Opponents, too, pointed to the 2022 election results in which more than 57% of voters — including voters in 37 of Nebraska’s 49 legislative districts — backed the hike to the state’s minimum wage, which lawmakers have never voted to raise.
Raybould’s bill is one of several introduced this year that seek to narrow laws enacted by Nebraska voters in recent years. Lawmakers have granted first-round approval to a bill that would exclude certain employees from the paid sick leave law passed by nearly 75% of voters in November, while a bill to implement voter-approved medical cannabis laws remains stuck in the Legislature’s General Affairs Committee.
“It’s just ridiculous,” Omaha Sen. Terrell McKinney said, calling for the Legislature to rebrand itself “the … Legislature to go against the will of the people of Nebraska.”
But Raybould and her Republican allies in the body disputed the notion that they were undermining state voters, noting that Nebraska’s constitution gives lawmakers the right to amend laws passed by voters and casting doubt on the purity of the $3.57 million ballot campaign that led to the minimum wage increase.
“By my estimation, it’s almost $3.5 million they spent to promote this ballot question, and they got about 330,000 votes,” Sen. Mike Moser of Columbus said. “So it’s not so much the will of the people as it is the will of the people from Washington, D.C., that contributed all this money.”
Sen.
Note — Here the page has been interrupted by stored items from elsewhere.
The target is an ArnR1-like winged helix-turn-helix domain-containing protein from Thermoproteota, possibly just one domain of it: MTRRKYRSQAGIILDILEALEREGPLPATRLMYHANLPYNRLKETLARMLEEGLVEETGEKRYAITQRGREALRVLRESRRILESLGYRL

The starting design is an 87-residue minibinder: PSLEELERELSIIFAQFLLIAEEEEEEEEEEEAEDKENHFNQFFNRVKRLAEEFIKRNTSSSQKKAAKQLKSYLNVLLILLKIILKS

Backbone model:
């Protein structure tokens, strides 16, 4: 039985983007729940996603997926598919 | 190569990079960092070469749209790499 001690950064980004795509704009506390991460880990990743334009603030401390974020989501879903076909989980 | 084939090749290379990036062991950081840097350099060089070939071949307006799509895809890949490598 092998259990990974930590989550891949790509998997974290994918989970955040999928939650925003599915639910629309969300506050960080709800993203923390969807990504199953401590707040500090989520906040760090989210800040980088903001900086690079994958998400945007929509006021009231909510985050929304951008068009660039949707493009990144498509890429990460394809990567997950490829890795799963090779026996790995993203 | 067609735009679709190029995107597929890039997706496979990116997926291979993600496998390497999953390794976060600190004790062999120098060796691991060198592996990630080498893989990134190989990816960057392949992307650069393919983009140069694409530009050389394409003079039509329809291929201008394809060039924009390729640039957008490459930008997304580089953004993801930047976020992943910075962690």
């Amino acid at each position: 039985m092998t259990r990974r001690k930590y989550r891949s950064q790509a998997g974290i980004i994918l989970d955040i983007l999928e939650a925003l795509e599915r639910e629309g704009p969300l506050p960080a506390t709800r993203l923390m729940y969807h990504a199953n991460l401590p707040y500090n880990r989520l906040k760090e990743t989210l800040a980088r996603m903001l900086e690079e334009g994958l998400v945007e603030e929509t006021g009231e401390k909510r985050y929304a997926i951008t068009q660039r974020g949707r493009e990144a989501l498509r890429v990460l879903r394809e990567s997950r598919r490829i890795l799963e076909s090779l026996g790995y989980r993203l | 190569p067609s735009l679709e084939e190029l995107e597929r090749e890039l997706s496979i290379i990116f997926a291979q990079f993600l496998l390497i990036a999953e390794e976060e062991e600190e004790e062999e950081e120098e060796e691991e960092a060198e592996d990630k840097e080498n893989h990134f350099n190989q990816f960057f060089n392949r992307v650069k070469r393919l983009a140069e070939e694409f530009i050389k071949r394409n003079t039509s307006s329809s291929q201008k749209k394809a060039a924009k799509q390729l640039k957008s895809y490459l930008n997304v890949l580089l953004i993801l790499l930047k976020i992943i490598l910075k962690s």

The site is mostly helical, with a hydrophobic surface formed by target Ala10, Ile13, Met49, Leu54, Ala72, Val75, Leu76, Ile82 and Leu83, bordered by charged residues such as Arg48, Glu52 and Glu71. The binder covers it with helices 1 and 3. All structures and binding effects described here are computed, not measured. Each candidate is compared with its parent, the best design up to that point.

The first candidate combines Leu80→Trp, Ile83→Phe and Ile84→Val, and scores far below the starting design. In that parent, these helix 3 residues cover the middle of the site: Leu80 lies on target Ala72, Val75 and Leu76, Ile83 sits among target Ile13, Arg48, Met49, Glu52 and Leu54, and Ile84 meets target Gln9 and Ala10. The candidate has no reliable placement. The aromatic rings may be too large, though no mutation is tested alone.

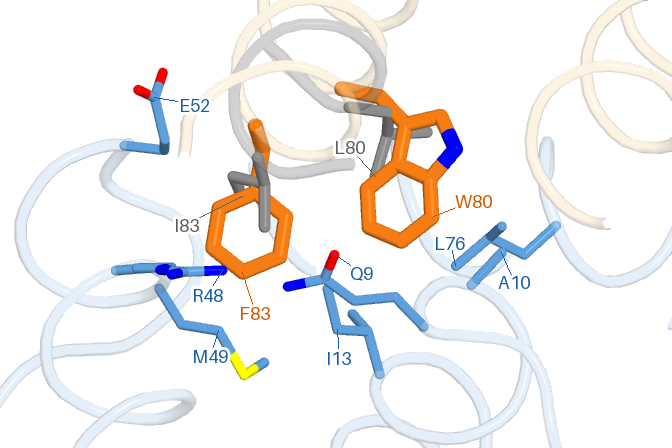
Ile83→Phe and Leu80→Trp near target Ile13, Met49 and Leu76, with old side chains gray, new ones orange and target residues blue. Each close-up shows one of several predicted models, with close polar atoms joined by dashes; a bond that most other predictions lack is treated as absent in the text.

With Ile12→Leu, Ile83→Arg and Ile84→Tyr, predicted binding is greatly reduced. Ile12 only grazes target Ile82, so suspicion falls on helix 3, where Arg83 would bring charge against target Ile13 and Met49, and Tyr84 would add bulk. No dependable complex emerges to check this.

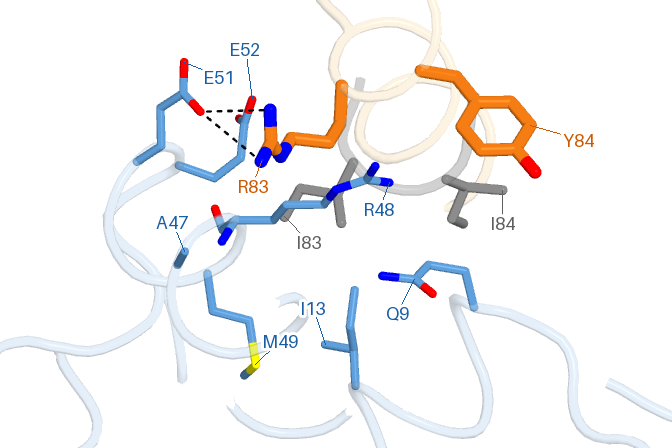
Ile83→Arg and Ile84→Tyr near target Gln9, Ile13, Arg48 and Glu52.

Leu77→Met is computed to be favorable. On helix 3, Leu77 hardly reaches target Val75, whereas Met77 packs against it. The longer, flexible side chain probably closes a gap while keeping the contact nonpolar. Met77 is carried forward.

Kathleen Kauth of Omaha, meanwhile, argued that the “minimum wage was not put in place to support families.”
“Minimum wage was put in place as a safeguard against people being used too much,” she said. “If you want more money — if you need more money — ask for more responsibility, increase your skills, change yourself rather than asking the government to do it for you and you don’t change anything at all.”
After four hours of debate, the Legislature voted 33-16 to end the filibuster as Raybould, a Democrat, joined nearly every Republican to push the bill to the final round of debate.